Reminds me of Junkyard Jumbotron, which came out of MIT a few years ago. The nice thing about that is that it runs on anything with a browser (I believe), and the devices don't have to be particularly close or well aligned. I haven't tried it -- I'm only going off of what's in their demo video.
You can see them doing that in the video. The screens must be immediately adjacent and aligned orthogonally. It aligns on a finger drag from one device straight across to the other.
They've gotta have some smarts about the different bezel thicknesses for all iOS devices; I don't think finger velocity and displacement time would be accurate enough for determining the horizontal spacing.
When you say you can sync app data across devices, how do you know which sets of devices are trying to connect with each other? Because that's sort of the premise behind Bump... how does this beat that?
Similar premise, but the media applications are much more compelling. The SDK provides very precise locations of the devices relative to one another in addition to associating them to one another in a group.
I suspect this is extremely hard to do well on Android because you need to know a lot about the physical size and shape of the device. However if they limited it to say the 100 most popular devices it sould reasonable.
I still don't get what it is with the HN community battling as hard as it can to never have another Jobs, or any of the other greats. I consistently see comments that try to put people down so that they revert back to the mean.
I hate it when people who haven't built anything criticizes others for not being innovative enough anytime there is another photo-sharing app (or related vain product) here on HN. but seriously this is a really stupid idea and I wish you had directed your efforts into less silly effort.
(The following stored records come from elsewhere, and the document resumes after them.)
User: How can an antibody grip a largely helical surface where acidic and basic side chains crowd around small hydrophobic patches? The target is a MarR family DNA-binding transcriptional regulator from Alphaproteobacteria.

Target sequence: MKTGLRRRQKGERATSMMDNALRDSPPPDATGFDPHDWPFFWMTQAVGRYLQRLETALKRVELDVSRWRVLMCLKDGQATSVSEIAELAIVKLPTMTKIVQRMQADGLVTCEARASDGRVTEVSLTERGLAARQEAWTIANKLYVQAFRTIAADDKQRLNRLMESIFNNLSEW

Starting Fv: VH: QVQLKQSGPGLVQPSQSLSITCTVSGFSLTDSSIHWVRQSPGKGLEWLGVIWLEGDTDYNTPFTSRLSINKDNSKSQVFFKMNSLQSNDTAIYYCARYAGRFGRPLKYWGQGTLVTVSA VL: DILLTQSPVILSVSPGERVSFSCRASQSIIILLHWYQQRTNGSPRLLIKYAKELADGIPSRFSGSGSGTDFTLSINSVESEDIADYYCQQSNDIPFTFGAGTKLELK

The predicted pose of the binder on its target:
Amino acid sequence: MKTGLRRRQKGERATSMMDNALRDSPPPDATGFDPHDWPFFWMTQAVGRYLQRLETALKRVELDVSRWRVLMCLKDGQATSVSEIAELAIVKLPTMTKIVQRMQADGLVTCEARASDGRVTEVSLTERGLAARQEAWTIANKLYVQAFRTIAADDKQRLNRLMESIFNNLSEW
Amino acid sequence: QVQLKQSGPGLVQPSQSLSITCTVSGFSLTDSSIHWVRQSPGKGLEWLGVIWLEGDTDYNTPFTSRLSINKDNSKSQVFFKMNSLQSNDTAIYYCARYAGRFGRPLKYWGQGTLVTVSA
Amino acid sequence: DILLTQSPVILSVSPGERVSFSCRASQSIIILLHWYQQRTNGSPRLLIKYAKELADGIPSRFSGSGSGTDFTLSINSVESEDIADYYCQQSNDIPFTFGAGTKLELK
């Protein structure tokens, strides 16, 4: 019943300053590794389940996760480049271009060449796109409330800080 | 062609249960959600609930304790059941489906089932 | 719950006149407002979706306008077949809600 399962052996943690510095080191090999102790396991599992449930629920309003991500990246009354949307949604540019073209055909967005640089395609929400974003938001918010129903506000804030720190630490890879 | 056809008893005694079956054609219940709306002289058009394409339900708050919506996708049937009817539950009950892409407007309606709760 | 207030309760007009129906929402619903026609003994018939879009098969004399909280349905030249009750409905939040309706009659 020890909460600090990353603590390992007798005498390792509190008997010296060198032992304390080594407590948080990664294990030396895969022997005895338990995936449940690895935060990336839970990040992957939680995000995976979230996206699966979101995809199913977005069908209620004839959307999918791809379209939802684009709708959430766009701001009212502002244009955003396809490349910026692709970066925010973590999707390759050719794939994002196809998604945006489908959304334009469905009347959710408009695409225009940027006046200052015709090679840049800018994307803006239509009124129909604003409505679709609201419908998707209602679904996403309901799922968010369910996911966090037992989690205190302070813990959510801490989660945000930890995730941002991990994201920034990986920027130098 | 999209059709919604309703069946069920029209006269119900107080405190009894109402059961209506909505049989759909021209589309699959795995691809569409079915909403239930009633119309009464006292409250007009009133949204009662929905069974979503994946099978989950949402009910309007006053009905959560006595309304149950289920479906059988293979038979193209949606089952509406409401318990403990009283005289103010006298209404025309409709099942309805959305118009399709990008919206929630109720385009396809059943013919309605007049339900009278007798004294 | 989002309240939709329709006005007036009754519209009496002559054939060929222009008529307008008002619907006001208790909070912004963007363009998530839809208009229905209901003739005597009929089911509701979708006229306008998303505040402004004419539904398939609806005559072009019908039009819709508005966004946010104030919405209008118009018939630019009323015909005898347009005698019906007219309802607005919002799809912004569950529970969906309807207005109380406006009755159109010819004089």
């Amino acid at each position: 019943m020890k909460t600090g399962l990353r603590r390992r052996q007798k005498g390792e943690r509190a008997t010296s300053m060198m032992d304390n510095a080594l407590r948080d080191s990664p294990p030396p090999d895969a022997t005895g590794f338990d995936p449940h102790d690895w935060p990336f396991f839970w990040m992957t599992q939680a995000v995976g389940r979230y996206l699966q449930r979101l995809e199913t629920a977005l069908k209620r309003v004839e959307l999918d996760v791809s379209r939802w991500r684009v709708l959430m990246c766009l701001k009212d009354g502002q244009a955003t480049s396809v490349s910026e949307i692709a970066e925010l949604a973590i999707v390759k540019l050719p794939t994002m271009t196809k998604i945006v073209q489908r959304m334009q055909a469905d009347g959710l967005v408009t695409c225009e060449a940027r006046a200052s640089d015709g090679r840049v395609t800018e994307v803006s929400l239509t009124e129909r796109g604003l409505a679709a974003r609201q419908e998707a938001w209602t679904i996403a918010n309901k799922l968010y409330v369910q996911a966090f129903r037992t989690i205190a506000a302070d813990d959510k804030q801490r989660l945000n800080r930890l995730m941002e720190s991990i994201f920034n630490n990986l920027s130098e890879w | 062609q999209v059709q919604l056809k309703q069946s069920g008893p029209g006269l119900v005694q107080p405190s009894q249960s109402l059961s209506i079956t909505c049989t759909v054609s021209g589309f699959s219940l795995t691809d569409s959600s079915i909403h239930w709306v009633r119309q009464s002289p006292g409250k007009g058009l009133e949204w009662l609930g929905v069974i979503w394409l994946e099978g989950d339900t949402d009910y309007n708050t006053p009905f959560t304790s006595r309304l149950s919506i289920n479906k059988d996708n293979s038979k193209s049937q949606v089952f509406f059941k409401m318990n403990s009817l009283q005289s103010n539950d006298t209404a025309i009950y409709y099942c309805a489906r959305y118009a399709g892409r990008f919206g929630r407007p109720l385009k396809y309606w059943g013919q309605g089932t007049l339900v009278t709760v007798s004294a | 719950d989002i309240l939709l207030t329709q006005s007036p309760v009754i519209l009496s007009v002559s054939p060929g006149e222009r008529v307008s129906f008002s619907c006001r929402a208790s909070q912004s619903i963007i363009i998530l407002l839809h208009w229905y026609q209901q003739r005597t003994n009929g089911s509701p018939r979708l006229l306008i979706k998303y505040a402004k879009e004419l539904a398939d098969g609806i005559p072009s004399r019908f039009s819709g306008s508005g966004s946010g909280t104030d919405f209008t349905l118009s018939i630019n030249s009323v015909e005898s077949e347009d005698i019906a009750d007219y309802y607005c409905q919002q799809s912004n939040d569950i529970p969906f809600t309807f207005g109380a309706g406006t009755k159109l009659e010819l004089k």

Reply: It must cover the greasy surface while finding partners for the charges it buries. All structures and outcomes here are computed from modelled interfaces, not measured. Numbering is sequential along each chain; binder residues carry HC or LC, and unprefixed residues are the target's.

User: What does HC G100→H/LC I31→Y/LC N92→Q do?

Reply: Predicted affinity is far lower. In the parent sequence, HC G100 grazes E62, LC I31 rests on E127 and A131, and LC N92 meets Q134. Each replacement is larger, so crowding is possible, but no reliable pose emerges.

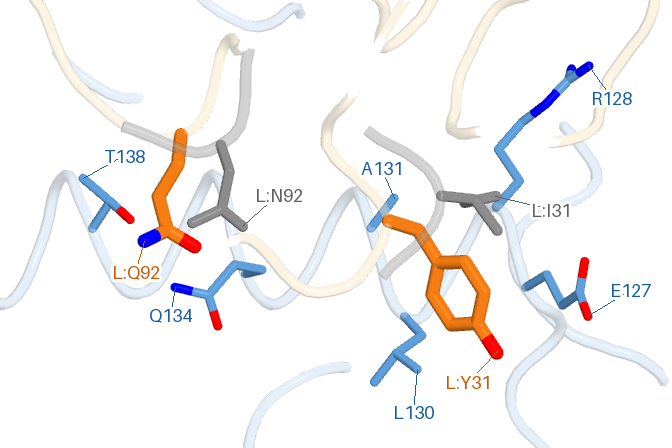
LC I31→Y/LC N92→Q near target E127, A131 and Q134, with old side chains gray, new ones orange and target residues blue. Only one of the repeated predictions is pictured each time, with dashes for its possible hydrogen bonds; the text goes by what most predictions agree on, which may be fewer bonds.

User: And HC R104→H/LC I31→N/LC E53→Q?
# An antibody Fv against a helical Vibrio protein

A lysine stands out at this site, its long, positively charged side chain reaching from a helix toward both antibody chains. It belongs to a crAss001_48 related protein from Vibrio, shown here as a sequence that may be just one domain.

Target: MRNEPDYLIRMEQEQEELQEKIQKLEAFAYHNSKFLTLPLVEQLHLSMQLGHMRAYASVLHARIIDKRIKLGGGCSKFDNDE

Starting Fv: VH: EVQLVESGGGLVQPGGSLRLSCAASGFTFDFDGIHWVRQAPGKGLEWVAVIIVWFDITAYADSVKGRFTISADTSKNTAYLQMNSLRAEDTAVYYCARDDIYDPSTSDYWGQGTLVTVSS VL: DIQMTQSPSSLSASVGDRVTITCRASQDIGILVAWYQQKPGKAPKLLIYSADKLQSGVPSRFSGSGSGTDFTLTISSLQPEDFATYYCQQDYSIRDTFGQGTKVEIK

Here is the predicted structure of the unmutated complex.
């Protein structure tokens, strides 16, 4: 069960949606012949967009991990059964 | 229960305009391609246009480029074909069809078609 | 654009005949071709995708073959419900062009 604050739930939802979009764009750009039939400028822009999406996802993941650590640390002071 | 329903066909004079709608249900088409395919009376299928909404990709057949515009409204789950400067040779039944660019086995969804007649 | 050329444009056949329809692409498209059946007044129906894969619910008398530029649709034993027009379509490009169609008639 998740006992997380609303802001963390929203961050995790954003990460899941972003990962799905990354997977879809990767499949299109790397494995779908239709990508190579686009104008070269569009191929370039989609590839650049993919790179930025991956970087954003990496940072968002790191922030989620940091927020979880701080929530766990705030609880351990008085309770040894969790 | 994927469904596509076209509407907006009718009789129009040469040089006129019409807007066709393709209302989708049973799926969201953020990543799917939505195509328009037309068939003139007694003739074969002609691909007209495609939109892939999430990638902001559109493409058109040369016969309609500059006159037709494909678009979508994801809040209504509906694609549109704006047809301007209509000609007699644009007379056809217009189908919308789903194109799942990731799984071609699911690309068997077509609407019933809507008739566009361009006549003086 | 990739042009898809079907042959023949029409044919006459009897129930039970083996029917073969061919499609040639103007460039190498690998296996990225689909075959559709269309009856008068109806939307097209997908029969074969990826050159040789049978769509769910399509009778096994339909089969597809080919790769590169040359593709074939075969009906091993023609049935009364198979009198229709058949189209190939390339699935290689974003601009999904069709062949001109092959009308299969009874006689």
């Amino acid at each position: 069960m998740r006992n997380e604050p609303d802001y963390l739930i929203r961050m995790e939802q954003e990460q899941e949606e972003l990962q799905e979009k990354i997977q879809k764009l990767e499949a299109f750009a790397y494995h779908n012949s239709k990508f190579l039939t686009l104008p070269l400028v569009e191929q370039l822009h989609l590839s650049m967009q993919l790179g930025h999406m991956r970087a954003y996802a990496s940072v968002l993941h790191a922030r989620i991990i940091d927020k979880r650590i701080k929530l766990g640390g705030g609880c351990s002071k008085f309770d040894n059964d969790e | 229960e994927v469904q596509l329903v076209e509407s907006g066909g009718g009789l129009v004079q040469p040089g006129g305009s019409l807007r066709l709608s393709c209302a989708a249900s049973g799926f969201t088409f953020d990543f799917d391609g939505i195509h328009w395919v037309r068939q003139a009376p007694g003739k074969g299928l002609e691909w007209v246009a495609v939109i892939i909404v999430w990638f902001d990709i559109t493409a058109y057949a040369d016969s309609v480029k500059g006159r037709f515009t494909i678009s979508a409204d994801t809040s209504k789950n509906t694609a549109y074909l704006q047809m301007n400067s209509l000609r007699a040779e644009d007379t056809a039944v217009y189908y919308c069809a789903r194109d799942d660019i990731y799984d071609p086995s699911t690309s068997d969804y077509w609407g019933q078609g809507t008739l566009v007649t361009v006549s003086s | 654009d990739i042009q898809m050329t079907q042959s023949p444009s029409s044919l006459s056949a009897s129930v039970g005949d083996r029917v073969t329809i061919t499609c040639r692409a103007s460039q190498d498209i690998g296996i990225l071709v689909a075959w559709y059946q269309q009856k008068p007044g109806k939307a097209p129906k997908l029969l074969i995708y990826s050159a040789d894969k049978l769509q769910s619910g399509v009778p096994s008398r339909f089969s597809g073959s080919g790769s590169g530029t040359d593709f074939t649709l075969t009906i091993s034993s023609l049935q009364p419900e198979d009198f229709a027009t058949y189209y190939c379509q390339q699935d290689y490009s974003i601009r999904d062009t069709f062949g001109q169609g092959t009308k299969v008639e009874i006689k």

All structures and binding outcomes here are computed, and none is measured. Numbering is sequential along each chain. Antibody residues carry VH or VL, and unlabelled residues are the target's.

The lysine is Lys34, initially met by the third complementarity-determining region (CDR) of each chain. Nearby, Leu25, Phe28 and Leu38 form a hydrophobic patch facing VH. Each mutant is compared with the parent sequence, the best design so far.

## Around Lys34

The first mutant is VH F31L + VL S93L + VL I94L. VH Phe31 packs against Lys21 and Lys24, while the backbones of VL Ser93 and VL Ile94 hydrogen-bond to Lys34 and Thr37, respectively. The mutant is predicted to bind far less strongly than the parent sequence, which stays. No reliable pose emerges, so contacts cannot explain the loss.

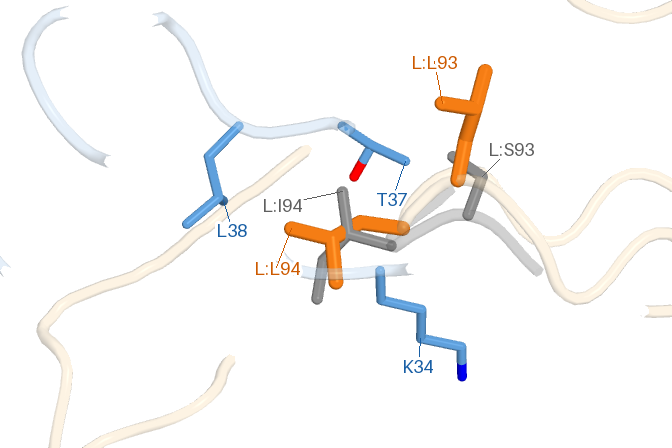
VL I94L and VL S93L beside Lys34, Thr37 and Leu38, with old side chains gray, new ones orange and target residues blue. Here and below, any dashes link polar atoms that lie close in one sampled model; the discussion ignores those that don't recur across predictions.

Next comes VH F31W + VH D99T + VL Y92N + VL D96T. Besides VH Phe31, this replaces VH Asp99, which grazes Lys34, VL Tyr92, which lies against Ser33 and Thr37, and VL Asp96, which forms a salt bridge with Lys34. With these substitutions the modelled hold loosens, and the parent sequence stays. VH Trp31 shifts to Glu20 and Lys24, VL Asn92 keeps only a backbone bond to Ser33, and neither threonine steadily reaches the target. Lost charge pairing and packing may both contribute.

Did you really enjoy watching those images on several screens with those distorting breaks within devices?
I think you need to think one level ahead. The product is not photo sharing; it is the SDK. What they have shown is a simple application that shows what data the SDK could provide for your application. I can see this having some really cool applications in iOS/Android multi-player gaming, for example.
Also - and I know this is repeated often - this is a site for hackers, and this is a really cool hack. Maybe I'm not so smart, but it took me a while to figure out how it was being done, and I thought it was really clever.
I use photo-sharing app just as an example. But I'm referring to the larger context of people telling others to be more innovative and be involved in those world changing stuff instead of building such fleeting apps.
But yes, it does photo-sharing though not the main premise of the developer
http://civic.mit.edu/blog/csik/junkyard-jumbotron
That might be worth checking out because it uses a much different approach to achieve a similar effect.